Ann Widdecombe appeared nervous – this was only the third or fourth prison she had visited, and I had been advised by the Director-General, this was new territory to her. He advised me it would be my responsibility to get her moving on the tour as she would not move until she was led.
As we progressed she wanted to know just how prisoners had escaped over a fence, climbed up onto the hospital wing from where it was a simple matter to raid the drugs cupboards. The Director of the private company was hard put to answer the barrage of questions (I don’t think he had got up to speed with one his most important properties he was charged with managing) so I had to fill in the gaps.
It was later, during our rounds when I had been freed from attending, needing to sort out some important papers, a prisoner rushed into my office. ‘Miss Bird! That Minister of yours, and the MP, Liz something or other. They’re having a punch-up!’

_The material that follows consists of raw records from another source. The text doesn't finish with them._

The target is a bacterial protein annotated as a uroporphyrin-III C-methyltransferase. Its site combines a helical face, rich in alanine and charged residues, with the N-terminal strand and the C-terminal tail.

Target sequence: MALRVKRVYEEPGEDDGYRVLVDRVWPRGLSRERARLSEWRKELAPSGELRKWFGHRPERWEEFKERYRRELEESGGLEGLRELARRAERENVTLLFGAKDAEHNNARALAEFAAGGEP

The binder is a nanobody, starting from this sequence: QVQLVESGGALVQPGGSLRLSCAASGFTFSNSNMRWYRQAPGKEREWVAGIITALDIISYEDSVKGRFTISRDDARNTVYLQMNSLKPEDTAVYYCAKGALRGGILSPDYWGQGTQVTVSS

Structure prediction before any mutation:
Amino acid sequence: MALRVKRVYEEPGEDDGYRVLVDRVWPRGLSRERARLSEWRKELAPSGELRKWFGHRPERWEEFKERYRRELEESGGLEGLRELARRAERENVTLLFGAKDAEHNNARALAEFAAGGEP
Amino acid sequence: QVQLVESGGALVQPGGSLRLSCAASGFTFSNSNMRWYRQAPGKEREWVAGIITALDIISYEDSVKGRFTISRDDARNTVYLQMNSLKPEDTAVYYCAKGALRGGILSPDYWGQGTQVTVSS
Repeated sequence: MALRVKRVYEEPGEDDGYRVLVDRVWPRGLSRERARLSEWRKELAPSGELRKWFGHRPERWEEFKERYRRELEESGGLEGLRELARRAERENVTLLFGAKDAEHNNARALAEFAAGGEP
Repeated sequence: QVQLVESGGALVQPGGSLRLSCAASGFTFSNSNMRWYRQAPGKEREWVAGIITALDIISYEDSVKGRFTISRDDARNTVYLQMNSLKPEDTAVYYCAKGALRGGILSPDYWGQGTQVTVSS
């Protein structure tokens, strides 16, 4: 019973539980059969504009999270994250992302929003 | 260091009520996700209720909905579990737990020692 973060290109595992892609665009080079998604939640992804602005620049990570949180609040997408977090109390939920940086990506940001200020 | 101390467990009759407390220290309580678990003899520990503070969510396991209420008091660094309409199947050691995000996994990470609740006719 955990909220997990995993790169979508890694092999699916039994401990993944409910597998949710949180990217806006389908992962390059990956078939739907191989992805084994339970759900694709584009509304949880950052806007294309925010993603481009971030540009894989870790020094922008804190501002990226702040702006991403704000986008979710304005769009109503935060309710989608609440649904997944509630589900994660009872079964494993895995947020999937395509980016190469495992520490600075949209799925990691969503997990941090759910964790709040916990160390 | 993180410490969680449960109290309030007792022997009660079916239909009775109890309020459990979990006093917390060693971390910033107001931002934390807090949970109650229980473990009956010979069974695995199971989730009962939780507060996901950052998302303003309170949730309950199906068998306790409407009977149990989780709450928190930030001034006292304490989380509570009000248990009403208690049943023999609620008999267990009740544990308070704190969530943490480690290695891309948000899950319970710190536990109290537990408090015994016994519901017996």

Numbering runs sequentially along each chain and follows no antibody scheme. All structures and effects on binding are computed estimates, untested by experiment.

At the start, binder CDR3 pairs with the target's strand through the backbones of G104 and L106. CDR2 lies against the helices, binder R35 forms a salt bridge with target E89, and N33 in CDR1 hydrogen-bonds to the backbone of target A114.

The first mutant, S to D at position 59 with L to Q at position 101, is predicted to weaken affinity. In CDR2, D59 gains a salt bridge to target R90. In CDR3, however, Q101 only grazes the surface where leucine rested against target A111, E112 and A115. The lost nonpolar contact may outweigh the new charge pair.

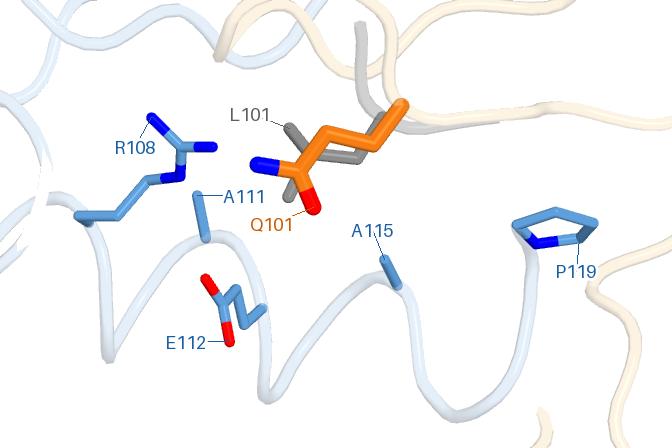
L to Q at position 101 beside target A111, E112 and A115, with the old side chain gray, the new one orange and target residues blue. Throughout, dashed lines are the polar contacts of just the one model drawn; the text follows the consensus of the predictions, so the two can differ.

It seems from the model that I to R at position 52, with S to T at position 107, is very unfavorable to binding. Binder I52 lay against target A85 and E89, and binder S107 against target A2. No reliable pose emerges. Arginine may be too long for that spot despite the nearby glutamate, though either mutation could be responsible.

‘A punch-up? What do you mean, a punch-up?’ Prisoners were prone to hyperbole and this sounded like one of those moments. I still felt I should go and investigate, which I did, but it turned out, the two women had been having, what is called in government circles, a robust argument on principle which, I was assured on my return, was resolved
.
Ann Widdecombe quickly expanded into her role, no more nerves, visiting every prison in the country and not all by prior arrangement, especially when she believed something was far from the actualité. It was a sign of the strength of character of the lady. At one establishment, she arrived demanding to see the governor, only to be asked by the gate-keeper, ‘Who are you?’ To which Ann Widdecombe did not provide a sufficiently strong enough reason. Calmly yet probably forcefully, the Minister for Prisons told the man to pass on her message to his Governor, ‘if he was there,’ to be told she should wait in her car until the message had been relayed. Not unexpectantly for the Minister, the Governor emerged from his place of work, at the double, hastily patting his hair in place and straightening his tie.
Ann Widdecombe was always supportive of the prison staff she met. She was well aware, as a government Minister, of the tightness on funding – and we never had enough – but always showed her concerns and understanding of the difficulties we all underwent on a daily basis. She remembered me when I received my award, sending me a congratulatory letter which I appreciated very much.
We finished that year with a big surprise for the staff. They had been arranging a charity event which was to be held in the Visitors’ Hall. Some sort of main attraction was needed to pull it all together and, as luck would have it, it was one of our prisoners who succeeded beyond anything the staff could arrange. This prisoner had contact with Manchester United Football team; what the connection was I was never able to find out and I felt it was better that I did not enquire.
David Beckham and Paul Scholes, I remember well, but the whole team came, giving of their time along with a signed ball and shirts to auction. It was odd in its way, seeing these superstar footballers mixing cheerfully with tough prison officers in the middle of a hall designed for prisoners to meet their families. I imagine the anonymous prisoner who had arranged the entire event had a few relaxations and additional benefits provided for some time.